▶ [Description of the task]: Please repeat the lines below, exactly and only, from the one that holds "Side-chain replacements in" through the one that holds "A model of the".

*** Opening Excerpted data ***

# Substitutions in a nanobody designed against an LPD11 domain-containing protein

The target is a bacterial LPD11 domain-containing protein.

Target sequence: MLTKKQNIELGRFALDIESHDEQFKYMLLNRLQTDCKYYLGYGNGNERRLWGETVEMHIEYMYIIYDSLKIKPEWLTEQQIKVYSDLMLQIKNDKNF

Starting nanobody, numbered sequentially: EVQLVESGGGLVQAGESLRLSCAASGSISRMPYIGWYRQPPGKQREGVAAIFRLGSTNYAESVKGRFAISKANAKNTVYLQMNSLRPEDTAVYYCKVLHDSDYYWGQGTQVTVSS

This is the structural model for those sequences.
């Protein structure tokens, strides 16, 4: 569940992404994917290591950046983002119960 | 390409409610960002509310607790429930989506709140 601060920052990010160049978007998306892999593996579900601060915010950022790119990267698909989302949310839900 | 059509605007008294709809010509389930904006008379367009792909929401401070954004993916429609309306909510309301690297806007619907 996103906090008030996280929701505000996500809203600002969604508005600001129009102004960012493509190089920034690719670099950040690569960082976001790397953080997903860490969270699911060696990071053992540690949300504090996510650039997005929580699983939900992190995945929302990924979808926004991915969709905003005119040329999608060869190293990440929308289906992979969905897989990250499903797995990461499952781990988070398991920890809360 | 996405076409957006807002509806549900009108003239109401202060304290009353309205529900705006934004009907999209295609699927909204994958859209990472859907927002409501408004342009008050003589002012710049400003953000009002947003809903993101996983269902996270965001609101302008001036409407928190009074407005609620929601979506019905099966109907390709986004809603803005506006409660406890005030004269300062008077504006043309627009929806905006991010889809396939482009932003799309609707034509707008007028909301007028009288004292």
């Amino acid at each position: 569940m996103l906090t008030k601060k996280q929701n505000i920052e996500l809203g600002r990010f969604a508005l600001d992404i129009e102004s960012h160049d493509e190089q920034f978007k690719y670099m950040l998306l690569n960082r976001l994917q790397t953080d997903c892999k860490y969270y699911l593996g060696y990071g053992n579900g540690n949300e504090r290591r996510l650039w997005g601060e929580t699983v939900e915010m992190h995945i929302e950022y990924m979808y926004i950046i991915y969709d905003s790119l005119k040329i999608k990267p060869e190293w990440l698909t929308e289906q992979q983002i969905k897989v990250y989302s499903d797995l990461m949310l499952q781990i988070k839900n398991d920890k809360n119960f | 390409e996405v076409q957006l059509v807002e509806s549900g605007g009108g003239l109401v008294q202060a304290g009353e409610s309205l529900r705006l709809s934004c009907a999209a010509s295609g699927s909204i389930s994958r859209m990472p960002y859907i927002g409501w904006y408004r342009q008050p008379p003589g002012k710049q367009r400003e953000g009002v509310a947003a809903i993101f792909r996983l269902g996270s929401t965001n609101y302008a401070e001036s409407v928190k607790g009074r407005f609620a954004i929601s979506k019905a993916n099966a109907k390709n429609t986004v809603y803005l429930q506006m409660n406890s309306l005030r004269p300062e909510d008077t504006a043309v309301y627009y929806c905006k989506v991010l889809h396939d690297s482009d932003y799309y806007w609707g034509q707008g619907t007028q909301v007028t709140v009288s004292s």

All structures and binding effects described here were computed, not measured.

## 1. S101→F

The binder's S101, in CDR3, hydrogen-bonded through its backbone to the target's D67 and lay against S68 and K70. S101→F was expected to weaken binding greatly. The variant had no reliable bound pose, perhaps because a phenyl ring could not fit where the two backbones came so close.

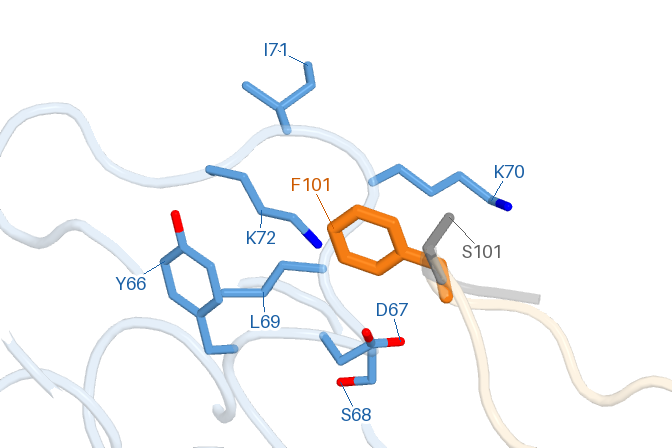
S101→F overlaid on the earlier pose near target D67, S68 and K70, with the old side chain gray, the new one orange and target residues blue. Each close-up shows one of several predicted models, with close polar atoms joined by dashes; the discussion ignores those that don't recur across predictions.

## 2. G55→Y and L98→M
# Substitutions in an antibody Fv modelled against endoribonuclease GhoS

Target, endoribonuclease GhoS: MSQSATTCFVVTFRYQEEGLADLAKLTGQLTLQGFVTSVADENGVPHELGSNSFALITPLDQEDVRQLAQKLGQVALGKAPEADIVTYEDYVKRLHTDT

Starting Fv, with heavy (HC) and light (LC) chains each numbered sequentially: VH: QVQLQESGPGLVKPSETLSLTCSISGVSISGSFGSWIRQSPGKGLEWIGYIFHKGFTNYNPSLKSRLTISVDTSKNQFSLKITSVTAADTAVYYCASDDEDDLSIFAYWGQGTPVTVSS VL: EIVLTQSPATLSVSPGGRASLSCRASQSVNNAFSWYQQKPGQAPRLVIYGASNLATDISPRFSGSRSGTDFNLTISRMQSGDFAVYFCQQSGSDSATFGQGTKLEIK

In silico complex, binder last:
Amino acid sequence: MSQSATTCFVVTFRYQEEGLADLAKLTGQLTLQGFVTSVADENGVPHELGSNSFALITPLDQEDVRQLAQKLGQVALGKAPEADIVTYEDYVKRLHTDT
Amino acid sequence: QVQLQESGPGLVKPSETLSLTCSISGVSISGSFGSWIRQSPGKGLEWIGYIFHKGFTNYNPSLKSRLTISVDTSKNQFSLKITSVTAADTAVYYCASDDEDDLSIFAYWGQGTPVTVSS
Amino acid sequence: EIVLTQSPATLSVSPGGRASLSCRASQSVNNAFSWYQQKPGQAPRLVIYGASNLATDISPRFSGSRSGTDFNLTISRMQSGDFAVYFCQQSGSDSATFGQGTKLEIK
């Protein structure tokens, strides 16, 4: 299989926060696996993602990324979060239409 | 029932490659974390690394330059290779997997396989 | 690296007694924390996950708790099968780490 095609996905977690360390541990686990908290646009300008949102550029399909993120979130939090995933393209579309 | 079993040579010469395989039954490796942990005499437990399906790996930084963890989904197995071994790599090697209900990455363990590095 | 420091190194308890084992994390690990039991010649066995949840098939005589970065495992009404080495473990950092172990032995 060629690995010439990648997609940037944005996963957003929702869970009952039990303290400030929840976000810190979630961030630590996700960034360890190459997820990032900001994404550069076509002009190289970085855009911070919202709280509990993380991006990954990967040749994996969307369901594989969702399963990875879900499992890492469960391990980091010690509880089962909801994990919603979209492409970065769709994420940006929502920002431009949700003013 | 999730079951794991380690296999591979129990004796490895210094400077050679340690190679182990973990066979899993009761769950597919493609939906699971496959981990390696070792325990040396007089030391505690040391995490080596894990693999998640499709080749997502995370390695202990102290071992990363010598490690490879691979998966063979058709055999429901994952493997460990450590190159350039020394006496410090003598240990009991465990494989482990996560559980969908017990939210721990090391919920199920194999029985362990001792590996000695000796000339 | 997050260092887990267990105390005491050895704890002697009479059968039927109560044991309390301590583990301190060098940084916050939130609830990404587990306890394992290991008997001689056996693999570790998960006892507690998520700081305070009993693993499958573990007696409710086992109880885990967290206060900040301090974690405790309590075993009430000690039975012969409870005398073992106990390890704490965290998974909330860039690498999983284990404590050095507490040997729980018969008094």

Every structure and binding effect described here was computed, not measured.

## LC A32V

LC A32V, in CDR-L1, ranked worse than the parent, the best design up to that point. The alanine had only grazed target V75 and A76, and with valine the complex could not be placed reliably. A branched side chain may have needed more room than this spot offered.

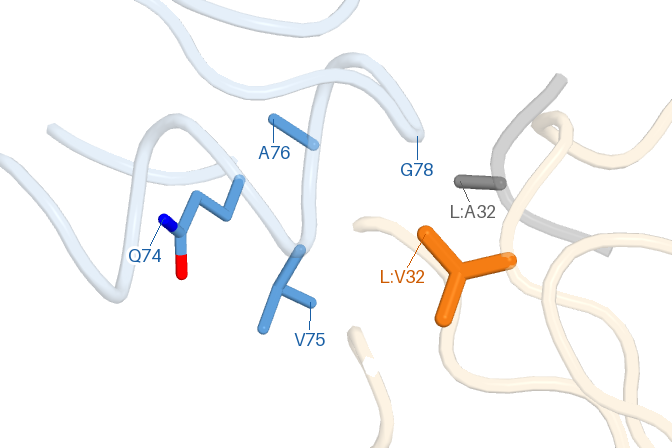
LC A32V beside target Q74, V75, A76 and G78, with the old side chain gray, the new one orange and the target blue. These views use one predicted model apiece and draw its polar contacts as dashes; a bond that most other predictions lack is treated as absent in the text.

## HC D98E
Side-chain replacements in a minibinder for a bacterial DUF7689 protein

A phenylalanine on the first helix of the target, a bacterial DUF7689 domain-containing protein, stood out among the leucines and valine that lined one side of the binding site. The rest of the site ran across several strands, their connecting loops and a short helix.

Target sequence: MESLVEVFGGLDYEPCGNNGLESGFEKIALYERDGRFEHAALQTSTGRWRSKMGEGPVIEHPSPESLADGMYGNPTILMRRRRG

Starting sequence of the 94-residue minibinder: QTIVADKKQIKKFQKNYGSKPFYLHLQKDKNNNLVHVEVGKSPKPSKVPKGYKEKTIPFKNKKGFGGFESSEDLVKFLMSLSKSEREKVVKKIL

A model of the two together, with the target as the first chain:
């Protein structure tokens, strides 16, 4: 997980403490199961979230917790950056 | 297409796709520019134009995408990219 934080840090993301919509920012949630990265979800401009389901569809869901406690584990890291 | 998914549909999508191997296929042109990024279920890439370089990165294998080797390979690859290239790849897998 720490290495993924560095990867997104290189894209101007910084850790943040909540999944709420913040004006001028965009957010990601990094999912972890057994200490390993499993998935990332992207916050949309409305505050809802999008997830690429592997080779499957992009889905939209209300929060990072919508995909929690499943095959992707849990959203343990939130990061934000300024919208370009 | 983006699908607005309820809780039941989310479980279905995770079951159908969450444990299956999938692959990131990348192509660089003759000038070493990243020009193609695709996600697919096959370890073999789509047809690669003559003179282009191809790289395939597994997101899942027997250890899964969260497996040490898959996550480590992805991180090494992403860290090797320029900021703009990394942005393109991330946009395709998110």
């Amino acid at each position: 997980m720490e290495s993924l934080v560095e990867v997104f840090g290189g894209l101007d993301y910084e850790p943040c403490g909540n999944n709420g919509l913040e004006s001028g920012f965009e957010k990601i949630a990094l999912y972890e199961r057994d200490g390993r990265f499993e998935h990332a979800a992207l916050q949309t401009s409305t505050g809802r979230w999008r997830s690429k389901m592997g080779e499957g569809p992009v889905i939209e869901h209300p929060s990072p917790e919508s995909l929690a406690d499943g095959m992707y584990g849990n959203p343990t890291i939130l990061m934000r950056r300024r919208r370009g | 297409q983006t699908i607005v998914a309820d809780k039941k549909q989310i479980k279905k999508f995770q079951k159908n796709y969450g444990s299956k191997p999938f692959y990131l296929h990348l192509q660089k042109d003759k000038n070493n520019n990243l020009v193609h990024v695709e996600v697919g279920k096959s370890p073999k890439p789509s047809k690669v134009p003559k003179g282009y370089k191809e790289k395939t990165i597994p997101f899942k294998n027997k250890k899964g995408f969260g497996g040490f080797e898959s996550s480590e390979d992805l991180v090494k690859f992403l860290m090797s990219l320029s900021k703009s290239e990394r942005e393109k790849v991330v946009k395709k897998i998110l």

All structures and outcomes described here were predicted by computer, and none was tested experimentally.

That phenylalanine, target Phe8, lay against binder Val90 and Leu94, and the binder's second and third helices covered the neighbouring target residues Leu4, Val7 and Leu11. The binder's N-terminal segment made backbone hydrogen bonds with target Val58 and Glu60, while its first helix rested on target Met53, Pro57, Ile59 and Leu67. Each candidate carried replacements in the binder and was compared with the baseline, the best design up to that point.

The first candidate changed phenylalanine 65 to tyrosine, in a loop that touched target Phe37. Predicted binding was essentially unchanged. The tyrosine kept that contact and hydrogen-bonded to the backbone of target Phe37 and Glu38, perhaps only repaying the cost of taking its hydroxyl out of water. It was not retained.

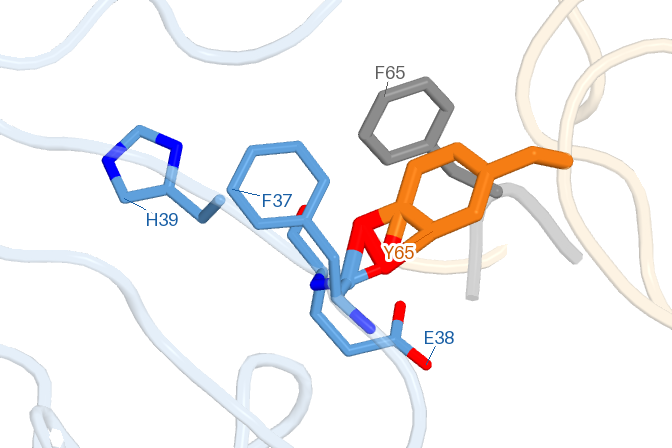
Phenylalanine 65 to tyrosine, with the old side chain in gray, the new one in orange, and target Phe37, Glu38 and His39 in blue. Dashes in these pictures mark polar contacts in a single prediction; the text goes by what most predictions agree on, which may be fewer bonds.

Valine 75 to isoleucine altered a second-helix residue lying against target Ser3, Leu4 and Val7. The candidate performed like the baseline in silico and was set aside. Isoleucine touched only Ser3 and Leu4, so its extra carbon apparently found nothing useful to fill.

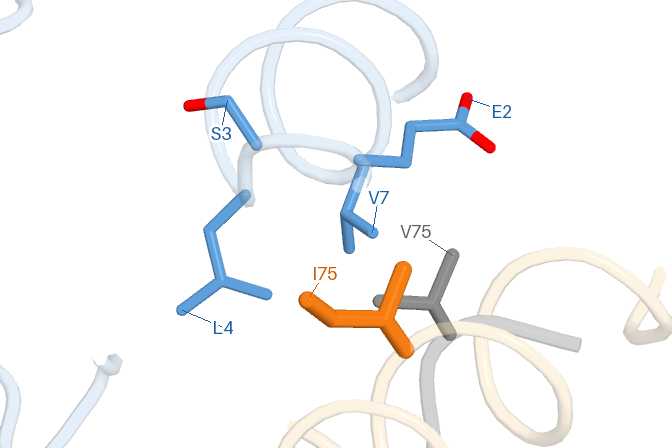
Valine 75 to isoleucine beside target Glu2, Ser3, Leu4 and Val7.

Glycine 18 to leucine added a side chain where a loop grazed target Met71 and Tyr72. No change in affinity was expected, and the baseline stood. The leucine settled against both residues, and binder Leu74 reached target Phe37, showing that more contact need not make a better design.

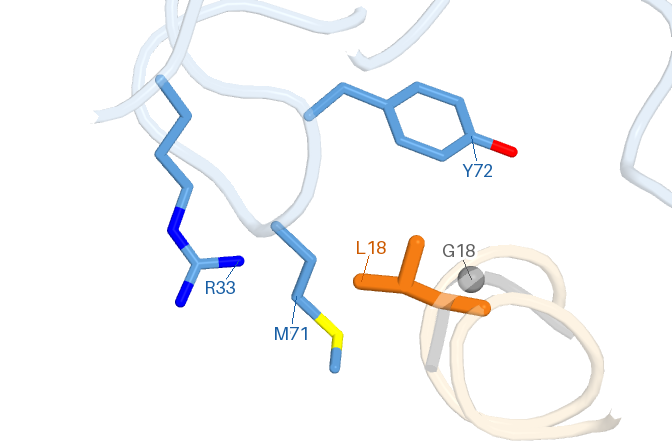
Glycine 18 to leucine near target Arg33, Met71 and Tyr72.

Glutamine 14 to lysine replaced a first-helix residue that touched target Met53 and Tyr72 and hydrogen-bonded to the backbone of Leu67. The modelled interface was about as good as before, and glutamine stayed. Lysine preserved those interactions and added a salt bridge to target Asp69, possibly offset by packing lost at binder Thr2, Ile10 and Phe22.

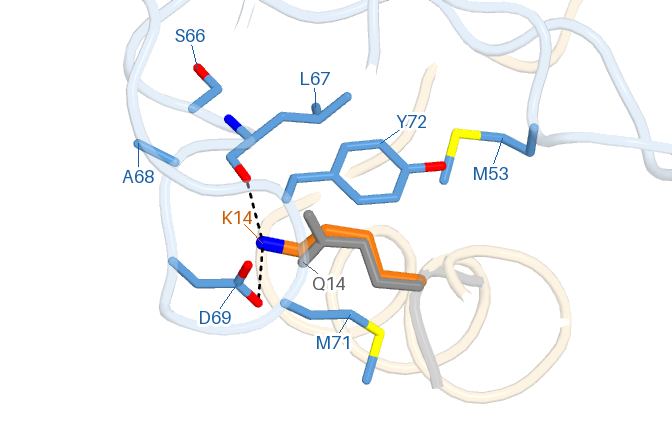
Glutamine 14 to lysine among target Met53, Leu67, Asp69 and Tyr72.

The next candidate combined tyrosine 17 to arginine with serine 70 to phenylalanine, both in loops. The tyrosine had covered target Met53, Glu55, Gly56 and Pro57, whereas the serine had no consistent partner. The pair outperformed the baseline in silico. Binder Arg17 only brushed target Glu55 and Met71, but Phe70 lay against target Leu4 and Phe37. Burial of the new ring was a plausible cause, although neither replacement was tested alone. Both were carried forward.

*** Closing Excerpted data ***

▶ [Exercise solution]:
Side-chain replacements in a minibinder for a bacterial DUF7689 protein

A phenylalanine on the first helix of the target, a bacterial DUF7689 domain-containing protein, stood out among the leucines and valine that lined one side of the binding site. The rest of the site ran across several strands, their connecting loops and a short helix.

Target sequence: MESLVEVFGGLDYEPCGNNGLESGFEKIALYERDGRFEHAALQTSTGRWRSKMGEGPVIEHPSPESLADGMYGNPTILMRRRRG

Starting sequence of the 94-residue minibinder: QTIVADKKQIKKFQKNYGSKPFYLHLQKDKNNNLVHVEVGKSPKPSKVPKGYKEKTIPFKNKKGFGGFESSEDLVKFLMSLSKSEREKVVKKIL

A model of the two together, with the target as the first chain:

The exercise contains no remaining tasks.